### EXERCISE REQUIREMENTS
Beneath this line are the data; copy exactly the part of them that opens with the line containing "V84D and L80I" and closes with the line containing "## Variant 2: K12L and R81L", and only that part.

[Extracted data entries]
=== Section Start ===

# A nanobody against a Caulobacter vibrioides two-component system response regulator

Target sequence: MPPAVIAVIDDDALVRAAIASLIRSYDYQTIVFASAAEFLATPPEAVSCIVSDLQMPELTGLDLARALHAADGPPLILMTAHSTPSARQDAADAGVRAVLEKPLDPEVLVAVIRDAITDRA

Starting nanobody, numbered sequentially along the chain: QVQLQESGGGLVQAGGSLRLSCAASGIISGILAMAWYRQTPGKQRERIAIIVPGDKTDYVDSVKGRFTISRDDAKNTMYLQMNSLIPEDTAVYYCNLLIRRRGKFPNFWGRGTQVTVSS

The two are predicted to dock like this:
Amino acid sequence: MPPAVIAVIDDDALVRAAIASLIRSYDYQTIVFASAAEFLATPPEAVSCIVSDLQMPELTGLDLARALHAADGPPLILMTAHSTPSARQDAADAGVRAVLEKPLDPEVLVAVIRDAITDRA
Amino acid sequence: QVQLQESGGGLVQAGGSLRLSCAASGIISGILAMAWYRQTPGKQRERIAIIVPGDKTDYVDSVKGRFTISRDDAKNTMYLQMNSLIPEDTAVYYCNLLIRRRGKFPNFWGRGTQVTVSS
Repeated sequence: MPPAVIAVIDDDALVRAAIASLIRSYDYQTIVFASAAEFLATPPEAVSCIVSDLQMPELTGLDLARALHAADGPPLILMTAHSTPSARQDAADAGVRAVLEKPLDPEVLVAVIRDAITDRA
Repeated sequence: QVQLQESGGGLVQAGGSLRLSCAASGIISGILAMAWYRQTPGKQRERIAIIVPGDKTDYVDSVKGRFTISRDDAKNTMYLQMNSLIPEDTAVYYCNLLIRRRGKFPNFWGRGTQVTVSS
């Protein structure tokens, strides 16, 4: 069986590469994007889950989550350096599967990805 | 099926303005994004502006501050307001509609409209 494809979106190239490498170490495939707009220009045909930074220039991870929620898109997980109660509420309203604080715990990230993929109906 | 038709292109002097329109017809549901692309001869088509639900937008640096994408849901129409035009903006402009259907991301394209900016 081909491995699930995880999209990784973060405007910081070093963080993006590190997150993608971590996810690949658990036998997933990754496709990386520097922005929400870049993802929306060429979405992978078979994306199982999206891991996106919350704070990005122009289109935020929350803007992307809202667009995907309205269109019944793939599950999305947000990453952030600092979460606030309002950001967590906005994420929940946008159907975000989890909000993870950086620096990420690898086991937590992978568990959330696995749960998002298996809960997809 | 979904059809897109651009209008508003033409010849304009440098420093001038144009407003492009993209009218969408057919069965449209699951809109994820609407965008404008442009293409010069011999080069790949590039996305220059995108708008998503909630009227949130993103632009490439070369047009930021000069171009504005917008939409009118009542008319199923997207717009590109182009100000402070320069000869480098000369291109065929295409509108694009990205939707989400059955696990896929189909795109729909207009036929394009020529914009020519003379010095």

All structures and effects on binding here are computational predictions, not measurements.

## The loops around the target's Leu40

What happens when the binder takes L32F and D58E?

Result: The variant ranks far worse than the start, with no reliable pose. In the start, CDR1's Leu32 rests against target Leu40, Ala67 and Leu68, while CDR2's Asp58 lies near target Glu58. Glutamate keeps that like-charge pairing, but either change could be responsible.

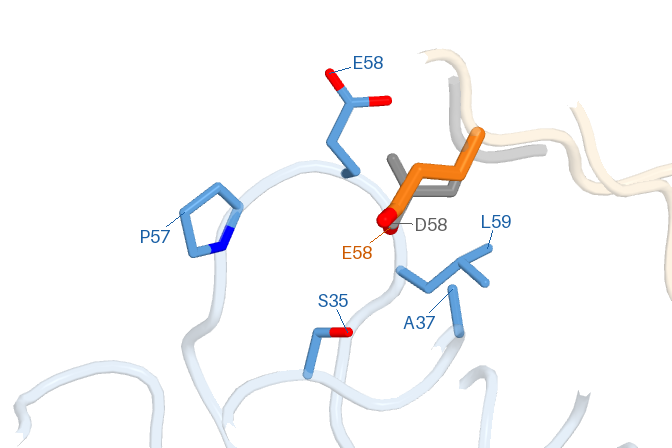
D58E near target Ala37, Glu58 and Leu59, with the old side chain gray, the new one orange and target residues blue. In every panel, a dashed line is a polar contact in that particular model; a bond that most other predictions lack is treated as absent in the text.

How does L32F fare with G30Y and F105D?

=== Section End ===
=== Section Start ===

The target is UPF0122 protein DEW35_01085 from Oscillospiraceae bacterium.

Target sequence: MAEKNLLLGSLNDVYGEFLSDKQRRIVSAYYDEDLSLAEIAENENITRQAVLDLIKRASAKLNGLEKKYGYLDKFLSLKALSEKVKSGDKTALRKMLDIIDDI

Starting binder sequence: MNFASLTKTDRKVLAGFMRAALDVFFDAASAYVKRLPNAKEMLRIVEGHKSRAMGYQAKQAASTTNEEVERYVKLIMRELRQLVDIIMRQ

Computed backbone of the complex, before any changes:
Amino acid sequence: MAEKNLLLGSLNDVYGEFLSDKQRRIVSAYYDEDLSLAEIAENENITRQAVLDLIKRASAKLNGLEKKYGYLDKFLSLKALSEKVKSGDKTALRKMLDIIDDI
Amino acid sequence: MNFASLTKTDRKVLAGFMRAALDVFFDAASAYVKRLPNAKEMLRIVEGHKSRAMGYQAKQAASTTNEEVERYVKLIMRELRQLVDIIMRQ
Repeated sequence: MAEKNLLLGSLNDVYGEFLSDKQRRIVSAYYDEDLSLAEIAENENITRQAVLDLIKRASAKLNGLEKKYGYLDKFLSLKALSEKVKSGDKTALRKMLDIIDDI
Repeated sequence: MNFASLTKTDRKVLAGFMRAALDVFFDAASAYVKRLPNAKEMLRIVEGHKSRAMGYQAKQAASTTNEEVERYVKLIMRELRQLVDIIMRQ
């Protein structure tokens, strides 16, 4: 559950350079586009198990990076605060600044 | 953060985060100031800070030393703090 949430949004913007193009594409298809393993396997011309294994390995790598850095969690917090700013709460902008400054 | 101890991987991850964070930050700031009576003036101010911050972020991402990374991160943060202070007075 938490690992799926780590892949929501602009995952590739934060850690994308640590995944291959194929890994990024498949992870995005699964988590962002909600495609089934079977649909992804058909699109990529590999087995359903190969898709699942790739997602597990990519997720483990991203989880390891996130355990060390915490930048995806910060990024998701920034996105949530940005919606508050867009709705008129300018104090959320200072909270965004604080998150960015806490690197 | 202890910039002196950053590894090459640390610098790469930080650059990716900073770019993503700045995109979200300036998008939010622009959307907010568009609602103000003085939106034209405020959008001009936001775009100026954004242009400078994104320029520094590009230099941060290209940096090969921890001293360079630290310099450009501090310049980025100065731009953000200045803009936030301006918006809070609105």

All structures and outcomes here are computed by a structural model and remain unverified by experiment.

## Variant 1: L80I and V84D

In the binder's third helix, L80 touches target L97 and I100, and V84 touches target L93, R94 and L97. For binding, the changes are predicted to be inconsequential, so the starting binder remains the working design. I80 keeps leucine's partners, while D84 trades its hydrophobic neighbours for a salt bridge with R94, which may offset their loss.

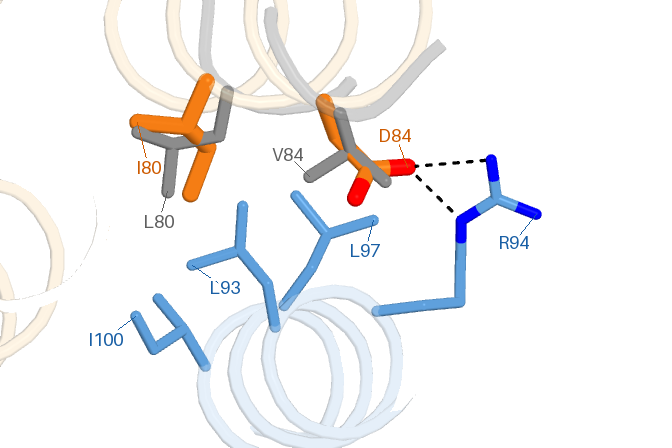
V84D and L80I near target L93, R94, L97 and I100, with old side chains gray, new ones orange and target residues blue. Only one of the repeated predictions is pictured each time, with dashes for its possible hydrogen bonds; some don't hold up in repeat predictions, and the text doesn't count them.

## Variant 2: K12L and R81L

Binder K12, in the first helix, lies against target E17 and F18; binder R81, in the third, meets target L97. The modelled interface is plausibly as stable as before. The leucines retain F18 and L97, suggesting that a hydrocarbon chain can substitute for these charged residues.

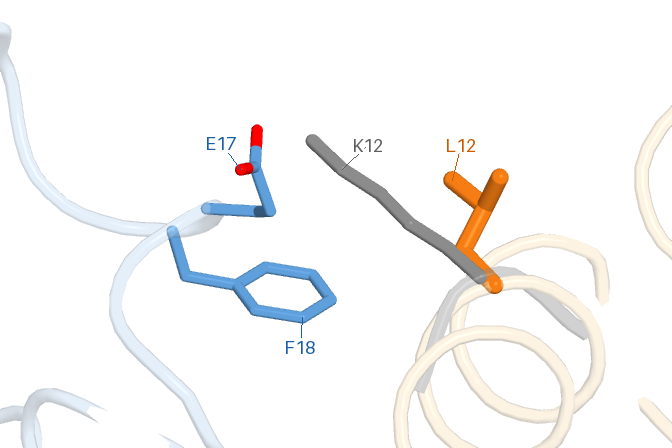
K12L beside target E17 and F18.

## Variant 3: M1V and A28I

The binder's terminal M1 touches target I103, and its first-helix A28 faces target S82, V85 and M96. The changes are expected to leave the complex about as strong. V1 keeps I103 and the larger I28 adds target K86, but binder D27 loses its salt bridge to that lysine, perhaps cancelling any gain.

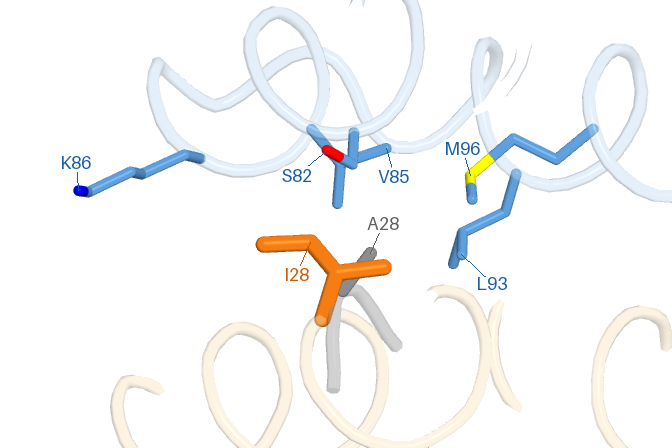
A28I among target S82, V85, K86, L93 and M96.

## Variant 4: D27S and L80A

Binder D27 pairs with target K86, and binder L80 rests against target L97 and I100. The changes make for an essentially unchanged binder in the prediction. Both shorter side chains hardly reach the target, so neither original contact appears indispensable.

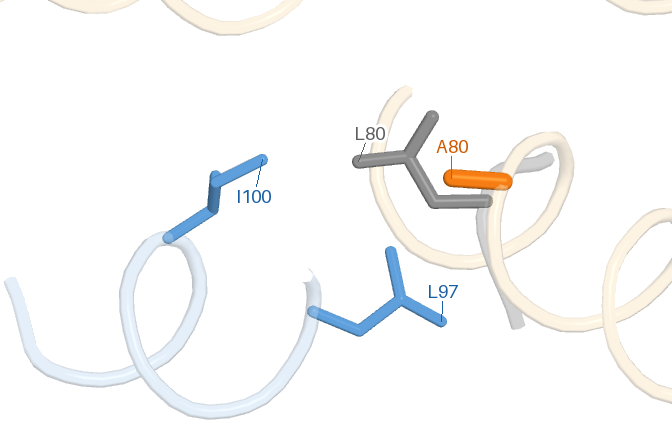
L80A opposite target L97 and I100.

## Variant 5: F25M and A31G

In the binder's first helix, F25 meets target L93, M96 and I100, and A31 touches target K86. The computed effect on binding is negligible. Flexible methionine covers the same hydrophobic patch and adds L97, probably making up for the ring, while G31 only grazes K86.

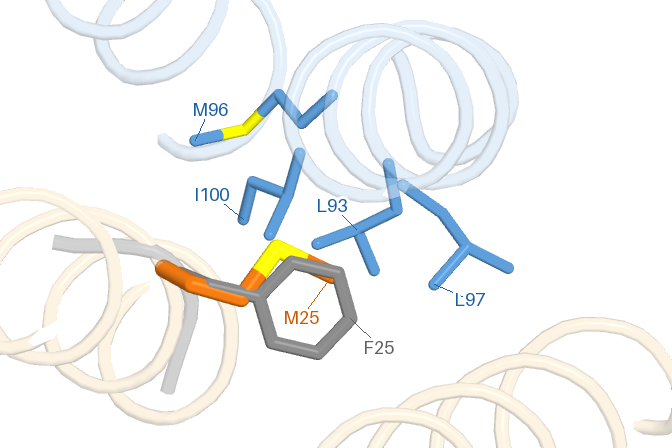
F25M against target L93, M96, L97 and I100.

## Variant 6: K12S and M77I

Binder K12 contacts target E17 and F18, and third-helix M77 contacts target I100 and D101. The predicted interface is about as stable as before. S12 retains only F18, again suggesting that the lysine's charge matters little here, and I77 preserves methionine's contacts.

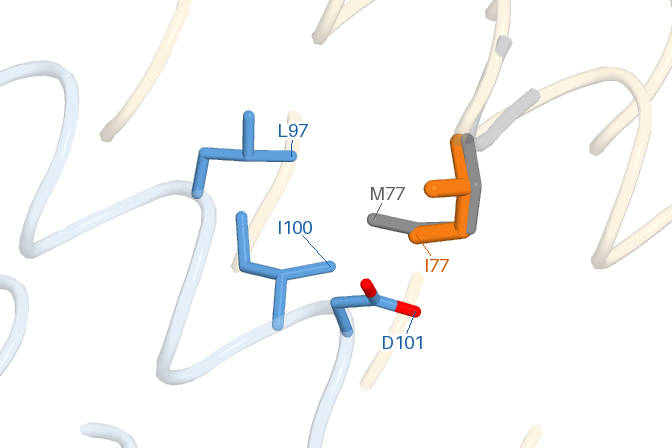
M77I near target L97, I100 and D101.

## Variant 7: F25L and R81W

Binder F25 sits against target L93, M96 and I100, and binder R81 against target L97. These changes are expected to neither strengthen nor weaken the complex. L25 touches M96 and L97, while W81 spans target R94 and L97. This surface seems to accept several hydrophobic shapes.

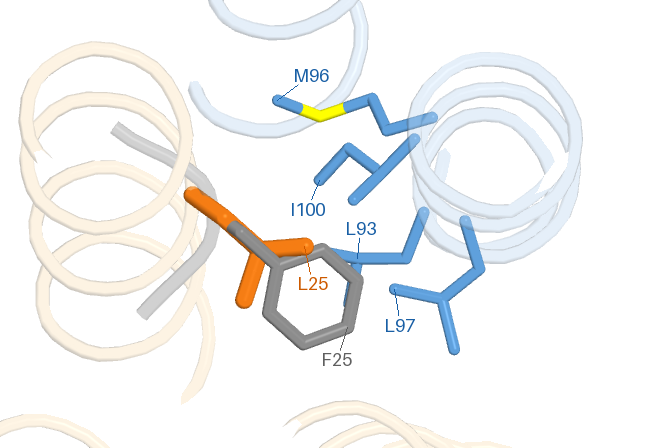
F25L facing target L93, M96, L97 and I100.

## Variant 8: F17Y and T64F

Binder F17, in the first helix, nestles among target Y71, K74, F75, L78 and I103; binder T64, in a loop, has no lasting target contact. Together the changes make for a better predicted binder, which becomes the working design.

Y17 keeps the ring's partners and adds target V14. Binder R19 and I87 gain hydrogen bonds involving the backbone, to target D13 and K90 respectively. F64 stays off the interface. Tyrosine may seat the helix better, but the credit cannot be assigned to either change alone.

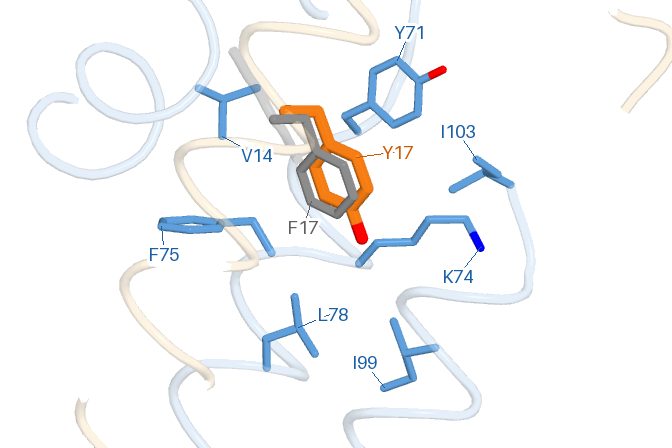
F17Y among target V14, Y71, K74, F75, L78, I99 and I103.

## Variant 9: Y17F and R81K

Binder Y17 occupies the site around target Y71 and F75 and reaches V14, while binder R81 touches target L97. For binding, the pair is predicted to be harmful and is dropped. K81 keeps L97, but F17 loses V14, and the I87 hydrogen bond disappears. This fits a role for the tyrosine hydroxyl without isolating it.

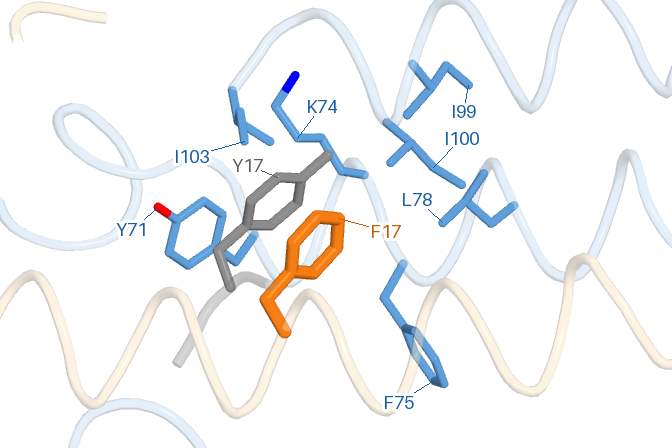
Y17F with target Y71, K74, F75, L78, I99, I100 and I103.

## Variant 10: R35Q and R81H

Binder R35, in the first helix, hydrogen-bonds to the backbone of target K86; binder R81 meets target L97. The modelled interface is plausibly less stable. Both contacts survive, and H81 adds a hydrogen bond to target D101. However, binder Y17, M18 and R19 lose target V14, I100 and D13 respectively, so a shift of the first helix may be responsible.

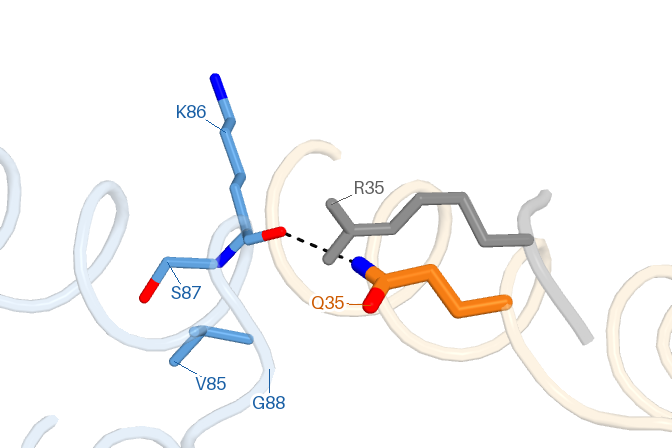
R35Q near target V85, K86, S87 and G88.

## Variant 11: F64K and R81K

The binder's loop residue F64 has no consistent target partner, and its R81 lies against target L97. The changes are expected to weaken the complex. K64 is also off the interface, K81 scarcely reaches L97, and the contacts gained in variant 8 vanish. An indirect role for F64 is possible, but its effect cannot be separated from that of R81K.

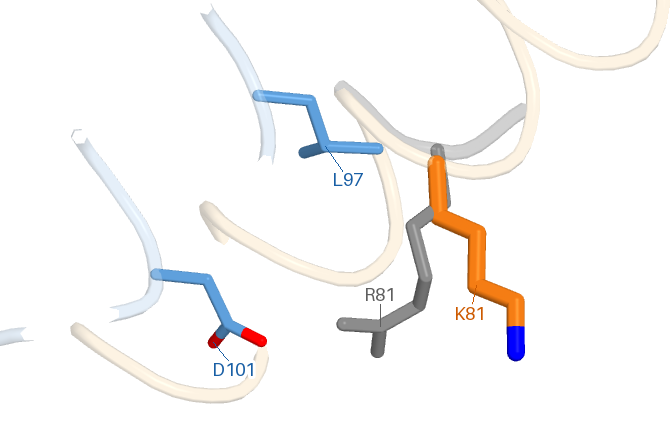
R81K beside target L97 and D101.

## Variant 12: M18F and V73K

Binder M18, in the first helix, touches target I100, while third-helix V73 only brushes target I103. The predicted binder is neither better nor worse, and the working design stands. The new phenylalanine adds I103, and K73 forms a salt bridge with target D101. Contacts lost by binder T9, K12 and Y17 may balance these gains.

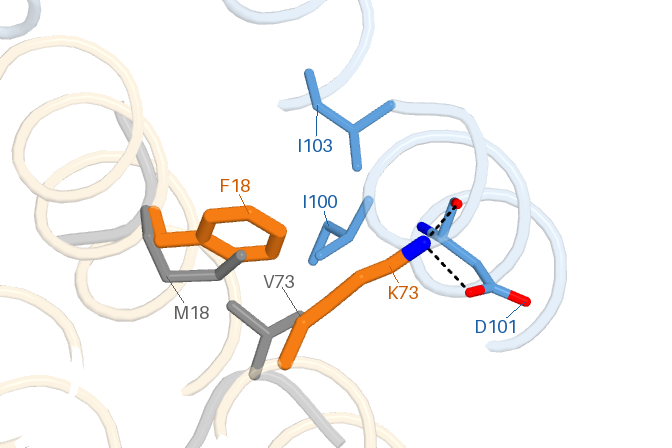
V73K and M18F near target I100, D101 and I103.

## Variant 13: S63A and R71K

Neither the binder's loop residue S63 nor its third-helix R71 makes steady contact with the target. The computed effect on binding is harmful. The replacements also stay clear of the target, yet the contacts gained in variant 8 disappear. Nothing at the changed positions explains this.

=== Section End ===

### WRITTEN ANSWER
V84D and L80I near target L93, R94, L97 and I100, with old side chains gray, new ones orange and target residues blue. Only one of the repeated predictions is pictured each time, with dashes for its possible hydrogen bonds; some don't hold up in repeat predictions, and the text doesn't count them.

## Variant 2: K12L and R81L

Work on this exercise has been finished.